### Exercise requirements:
Once every line holding "neighboring" in the listing below has been found, give their number and nothing more.

### Material provided:

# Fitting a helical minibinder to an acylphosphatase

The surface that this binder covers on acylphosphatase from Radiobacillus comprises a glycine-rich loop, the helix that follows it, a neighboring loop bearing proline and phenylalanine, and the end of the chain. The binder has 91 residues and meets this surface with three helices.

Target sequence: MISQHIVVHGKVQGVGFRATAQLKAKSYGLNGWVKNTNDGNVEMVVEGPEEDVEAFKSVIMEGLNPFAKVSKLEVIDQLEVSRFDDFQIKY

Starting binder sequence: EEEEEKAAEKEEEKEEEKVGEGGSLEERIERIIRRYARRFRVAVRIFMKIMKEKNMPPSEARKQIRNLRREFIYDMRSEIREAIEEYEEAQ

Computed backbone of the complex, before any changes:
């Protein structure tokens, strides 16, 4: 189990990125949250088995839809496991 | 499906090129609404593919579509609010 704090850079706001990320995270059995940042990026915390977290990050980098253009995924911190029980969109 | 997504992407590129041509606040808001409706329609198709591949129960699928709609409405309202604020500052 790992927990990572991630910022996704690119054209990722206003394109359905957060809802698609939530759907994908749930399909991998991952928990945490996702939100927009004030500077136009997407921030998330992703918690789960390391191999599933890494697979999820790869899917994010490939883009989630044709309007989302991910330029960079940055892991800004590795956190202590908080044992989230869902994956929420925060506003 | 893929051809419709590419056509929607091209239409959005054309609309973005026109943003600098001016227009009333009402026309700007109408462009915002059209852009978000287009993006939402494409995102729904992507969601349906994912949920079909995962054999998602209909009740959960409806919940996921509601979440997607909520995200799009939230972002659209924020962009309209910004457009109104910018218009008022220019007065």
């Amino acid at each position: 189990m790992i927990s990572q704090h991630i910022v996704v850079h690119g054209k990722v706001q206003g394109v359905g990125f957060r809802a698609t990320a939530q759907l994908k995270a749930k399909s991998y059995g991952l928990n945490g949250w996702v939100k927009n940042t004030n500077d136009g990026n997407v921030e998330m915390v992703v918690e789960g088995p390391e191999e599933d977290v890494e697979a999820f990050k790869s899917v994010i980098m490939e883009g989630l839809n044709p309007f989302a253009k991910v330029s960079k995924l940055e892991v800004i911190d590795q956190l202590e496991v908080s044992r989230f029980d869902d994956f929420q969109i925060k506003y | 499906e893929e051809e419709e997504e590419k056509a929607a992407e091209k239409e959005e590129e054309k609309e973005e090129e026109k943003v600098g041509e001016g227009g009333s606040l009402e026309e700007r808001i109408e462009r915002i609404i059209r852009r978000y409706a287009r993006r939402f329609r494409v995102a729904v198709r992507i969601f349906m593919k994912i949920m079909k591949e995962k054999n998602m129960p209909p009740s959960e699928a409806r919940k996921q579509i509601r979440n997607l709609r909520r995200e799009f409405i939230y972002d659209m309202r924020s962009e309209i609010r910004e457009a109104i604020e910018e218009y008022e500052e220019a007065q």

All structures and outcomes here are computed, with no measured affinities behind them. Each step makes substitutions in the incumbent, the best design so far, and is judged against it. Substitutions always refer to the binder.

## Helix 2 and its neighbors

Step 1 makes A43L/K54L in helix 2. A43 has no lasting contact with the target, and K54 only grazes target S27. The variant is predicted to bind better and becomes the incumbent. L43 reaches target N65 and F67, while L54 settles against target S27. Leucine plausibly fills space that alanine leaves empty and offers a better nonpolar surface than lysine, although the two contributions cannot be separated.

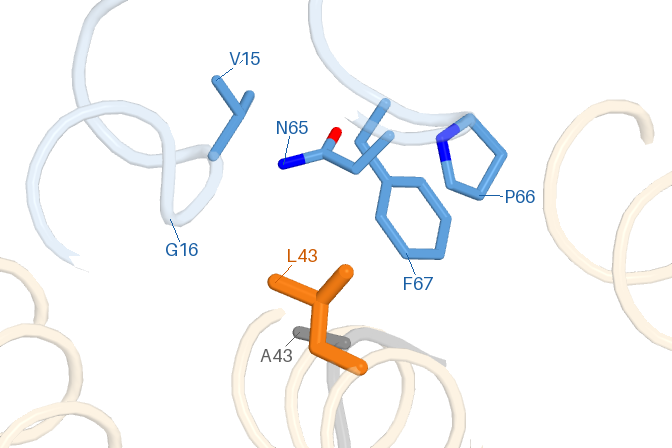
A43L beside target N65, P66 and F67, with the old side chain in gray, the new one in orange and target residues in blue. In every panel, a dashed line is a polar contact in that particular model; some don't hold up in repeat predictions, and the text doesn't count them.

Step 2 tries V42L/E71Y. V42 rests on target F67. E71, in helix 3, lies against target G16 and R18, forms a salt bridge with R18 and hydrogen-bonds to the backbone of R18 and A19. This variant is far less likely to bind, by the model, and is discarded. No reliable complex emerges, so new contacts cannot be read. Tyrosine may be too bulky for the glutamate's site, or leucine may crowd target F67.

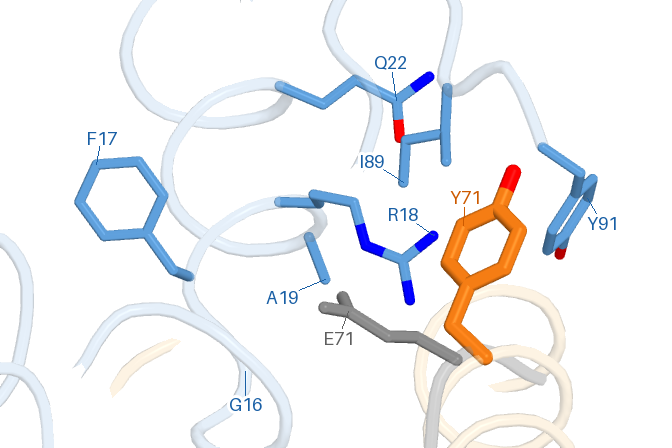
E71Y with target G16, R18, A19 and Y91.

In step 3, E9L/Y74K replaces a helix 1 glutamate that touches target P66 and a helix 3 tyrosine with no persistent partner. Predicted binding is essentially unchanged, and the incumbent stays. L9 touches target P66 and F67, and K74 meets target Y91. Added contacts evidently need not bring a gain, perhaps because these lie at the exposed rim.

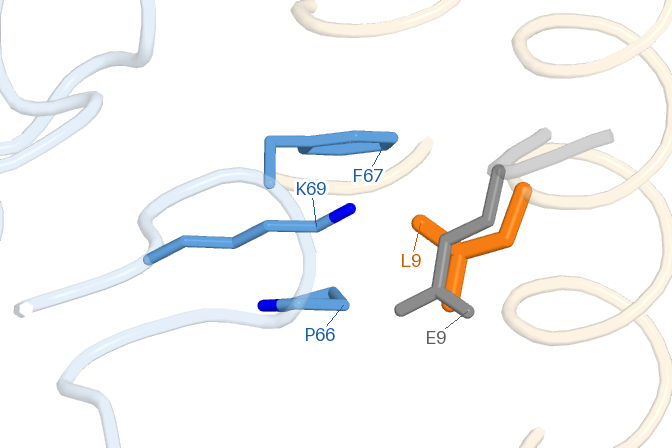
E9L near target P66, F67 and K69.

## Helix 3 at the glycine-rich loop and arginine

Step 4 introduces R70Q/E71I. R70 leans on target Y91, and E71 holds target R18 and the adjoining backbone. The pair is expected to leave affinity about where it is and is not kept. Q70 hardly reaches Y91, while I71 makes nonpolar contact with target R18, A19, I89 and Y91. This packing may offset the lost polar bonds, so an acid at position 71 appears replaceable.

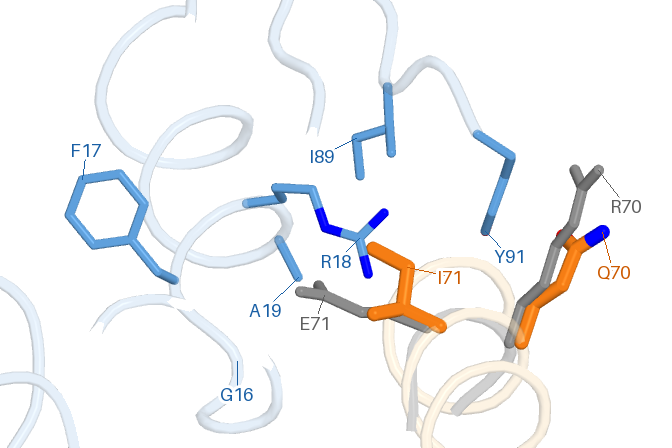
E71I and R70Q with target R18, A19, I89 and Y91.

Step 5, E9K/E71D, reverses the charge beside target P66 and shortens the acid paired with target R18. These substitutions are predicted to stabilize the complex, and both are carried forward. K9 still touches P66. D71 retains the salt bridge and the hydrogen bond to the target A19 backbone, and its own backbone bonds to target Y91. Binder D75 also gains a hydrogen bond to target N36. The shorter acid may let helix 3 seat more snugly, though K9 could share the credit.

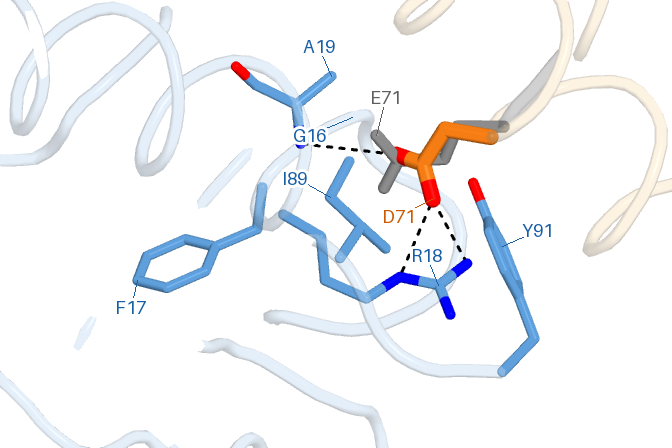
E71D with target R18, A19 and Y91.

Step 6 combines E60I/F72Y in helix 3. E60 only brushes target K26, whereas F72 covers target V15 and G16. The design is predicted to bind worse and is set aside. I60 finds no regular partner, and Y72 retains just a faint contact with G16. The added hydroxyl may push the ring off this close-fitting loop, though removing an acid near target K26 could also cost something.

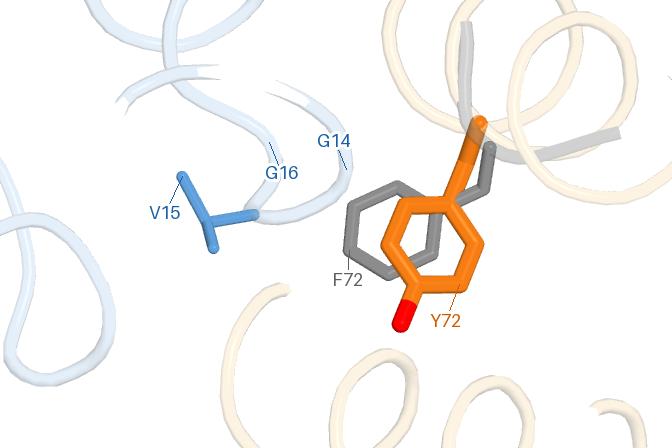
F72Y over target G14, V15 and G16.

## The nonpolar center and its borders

...

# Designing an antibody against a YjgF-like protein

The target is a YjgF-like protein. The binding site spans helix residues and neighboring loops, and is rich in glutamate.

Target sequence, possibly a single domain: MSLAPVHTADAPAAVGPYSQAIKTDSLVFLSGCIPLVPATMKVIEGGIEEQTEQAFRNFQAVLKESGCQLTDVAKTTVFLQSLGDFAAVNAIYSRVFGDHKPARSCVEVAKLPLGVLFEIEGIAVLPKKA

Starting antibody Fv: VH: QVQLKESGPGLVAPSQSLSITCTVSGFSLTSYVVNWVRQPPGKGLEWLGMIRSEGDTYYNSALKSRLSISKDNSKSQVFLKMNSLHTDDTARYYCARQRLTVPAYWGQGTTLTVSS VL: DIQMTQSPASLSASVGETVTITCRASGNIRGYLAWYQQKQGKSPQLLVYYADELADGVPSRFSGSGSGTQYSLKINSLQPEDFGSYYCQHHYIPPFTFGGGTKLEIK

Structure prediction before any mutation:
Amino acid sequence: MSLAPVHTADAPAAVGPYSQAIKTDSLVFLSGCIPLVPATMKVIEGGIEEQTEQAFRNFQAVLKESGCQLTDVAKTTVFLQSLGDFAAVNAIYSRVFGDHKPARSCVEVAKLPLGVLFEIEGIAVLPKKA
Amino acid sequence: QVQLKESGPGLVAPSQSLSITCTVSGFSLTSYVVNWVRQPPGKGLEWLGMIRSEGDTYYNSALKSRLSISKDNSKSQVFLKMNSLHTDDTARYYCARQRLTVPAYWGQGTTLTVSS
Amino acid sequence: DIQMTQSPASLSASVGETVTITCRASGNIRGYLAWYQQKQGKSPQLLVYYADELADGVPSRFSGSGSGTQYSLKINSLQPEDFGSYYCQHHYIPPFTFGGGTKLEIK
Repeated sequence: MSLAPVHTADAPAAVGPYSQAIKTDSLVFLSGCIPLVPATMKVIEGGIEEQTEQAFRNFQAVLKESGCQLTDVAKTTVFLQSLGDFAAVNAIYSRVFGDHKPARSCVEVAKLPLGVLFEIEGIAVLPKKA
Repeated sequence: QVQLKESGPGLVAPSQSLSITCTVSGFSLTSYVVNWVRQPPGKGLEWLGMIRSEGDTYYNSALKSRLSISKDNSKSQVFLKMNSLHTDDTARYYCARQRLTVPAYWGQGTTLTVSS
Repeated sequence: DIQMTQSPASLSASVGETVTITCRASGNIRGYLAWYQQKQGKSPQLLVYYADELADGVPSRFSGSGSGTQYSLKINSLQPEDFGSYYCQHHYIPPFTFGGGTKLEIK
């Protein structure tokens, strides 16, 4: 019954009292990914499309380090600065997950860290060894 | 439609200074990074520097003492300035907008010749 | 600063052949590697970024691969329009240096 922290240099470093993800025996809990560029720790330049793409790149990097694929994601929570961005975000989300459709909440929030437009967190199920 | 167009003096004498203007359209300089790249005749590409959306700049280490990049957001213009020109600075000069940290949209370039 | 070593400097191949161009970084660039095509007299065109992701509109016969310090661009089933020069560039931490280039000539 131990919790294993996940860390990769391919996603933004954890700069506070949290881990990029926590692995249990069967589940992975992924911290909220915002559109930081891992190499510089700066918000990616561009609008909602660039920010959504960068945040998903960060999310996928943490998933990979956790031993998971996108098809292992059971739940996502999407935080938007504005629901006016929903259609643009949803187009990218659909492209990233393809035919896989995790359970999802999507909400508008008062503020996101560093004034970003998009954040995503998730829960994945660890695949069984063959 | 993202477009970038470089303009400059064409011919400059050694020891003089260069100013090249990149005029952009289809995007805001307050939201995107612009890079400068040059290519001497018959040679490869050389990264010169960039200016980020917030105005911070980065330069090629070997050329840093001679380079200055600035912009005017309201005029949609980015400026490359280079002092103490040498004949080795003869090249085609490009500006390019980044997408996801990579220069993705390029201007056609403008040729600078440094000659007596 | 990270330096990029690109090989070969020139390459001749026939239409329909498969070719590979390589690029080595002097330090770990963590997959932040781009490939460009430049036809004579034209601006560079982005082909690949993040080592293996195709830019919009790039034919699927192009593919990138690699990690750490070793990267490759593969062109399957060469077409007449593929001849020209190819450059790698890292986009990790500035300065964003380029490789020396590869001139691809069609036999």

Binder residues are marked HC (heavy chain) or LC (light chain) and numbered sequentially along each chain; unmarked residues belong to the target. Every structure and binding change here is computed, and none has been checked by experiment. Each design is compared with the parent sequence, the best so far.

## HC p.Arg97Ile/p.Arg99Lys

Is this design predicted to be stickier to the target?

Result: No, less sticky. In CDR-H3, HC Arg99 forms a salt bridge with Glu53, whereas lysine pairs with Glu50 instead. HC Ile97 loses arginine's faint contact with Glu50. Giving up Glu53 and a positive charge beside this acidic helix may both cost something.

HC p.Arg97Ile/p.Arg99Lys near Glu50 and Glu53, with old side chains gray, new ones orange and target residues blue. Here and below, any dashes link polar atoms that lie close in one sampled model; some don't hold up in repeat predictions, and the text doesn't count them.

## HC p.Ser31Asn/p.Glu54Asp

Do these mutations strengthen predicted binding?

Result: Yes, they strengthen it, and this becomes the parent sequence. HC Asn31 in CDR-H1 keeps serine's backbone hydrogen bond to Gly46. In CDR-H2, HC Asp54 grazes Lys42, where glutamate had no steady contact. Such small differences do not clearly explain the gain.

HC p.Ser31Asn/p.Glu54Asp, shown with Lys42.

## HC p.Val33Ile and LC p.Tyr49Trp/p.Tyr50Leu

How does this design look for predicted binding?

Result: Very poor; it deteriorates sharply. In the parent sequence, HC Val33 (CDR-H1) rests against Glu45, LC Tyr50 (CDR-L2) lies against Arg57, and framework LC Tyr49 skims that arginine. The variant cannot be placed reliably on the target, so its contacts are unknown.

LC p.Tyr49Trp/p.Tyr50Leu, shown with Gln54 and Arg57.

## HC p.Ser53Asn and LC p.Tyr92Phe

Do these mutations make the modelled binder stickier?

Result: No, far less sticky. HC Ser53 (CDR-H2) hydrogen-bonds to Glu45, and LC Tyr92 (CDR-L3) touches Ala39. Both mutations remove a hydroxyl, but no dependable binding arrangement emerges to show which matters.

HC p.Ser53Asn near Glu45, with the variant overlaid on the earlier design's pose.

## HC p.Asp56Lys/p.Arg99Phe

* * *

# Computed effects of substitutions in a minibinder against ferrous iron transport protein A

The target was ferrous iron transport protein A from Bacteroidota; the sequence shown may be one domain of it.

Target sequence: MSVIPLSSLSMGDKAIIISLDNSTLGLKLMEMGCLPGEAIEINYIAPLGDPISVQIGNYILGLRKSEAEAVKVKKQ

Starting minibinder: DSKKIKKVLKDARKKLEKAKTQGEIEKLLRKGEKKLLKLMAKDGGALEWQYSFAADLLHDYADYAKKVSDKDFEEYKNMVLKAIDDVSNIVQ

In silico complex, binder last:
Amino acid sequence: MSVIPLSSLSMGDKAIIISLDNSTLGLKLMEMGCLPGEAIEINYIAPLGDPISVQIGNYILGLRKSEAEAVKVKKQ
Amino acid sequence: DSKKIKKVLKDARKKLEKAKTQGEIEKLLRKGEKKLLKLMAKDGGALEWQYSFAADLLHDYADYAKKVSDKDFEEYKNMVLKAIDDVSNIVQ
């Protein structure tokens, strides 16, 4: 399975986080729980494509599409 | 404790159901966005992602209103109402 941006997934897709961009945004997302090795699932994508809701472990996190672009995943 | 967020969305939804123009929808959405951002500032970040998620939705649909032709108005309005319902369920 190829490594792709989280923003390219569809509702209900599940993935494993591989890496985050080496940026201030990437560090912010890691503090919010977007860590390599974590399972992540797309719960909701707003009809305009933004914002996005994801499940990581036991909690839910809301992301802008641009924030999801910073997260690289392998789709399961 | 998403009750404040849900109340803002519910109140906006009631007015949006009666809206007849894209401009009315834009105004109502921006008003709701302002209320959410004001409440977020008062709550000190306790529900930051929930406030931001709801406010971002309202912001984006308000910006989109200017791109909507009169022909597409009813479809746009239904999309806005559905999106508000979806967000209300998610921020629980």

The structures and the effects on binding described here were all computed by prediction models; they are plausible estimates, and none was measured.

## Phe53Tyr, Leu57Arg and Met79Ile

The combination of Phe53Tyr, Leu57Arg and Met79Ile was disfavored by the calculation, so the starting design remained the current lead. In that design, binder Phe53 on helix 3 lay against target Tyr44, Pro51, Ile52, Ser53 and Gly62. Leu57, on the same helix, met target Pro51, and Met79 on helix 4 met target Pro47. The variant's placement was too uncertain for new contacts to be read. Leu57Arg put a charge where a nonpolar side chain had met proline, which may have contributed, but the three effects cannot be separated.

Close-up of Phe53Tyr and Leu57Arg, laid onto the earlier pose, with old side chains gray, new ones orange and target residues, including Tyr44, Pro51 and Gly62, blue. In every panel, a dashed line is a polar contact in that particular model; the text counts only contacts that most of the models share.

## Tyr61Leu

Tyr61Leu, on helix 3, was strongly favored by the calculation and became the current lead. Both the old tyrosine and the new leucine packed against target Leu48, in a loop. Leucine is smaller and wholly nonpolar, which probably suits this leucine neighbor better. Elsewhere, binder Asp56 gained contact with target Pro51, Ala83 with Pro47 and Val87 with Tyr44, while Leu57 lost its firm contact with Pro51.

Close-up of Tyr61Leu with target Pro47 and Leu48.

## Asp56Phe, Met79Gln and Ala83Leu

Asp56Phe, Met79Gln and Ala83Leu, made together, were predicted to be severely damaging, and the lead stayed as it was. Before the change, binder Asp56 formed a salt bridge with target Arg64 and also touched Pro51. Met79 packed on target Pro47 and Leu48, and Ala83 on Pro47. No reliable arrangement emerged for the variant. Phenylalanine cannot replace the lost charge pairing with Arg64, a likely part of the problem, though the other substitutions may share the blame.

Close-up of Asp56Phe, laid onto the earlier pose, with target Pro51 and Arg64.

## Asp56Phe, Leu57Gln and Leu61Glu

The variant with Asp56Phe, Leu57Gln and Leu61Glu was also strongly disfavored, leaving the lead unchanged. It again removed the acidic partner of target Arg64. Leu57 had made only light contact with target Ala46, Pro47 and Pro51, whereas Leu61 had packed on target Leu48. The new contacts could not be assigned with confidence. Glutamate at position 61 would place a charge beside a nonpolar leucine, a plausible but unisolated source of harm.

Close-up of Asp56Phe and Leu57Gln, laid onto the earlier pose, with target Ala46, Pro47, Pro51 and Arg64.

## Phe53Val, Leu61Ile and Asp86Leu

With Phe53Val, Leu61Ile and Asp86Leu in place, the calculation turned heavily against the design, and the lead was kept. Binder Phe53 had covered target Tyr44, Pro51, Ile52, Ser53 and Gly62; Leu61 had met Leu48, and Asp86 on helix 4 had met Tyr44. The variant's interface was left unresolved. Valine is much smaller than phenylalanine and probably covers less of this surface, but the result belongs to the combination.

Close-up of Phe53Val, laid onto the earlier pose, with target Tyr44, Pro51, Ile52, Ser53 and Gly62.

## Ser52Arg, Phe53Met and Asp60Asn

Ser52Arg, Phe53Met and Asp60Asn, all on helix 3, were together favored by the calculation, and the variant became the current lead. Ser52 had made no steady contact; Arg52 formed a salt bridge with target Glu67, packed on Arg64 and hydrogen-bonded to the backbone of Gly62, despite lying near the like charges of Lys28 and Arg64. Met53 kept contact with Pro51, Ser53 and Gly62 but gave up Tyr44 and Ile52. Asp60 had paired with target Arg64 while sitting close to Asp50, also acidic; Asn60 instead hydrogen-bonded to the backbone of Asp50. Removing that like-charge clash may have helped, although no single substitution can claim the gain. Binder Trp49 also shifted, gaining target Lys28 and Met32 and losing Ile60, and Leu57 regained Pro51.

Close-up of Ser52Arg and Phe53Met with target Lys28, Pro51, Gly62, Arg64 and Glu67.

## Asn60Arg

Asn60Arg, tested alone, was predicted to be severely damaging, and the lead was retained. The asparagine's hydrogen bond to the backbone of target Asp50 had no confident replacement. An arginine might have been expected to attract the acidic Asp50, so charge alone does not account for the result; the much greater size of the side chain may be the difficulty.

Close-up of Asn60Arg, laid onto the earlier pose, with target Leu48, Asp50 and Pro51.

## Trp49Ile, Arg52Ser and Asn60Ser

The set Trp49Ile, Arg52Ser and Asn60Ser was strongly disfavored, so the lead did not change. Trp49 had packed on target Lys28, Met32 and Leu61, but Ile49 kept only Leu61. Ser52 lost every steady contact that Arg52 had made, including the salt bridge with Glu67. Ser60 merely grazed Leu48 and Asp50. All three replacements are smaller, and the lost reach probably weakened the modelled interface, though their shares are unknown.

### Finished task:
2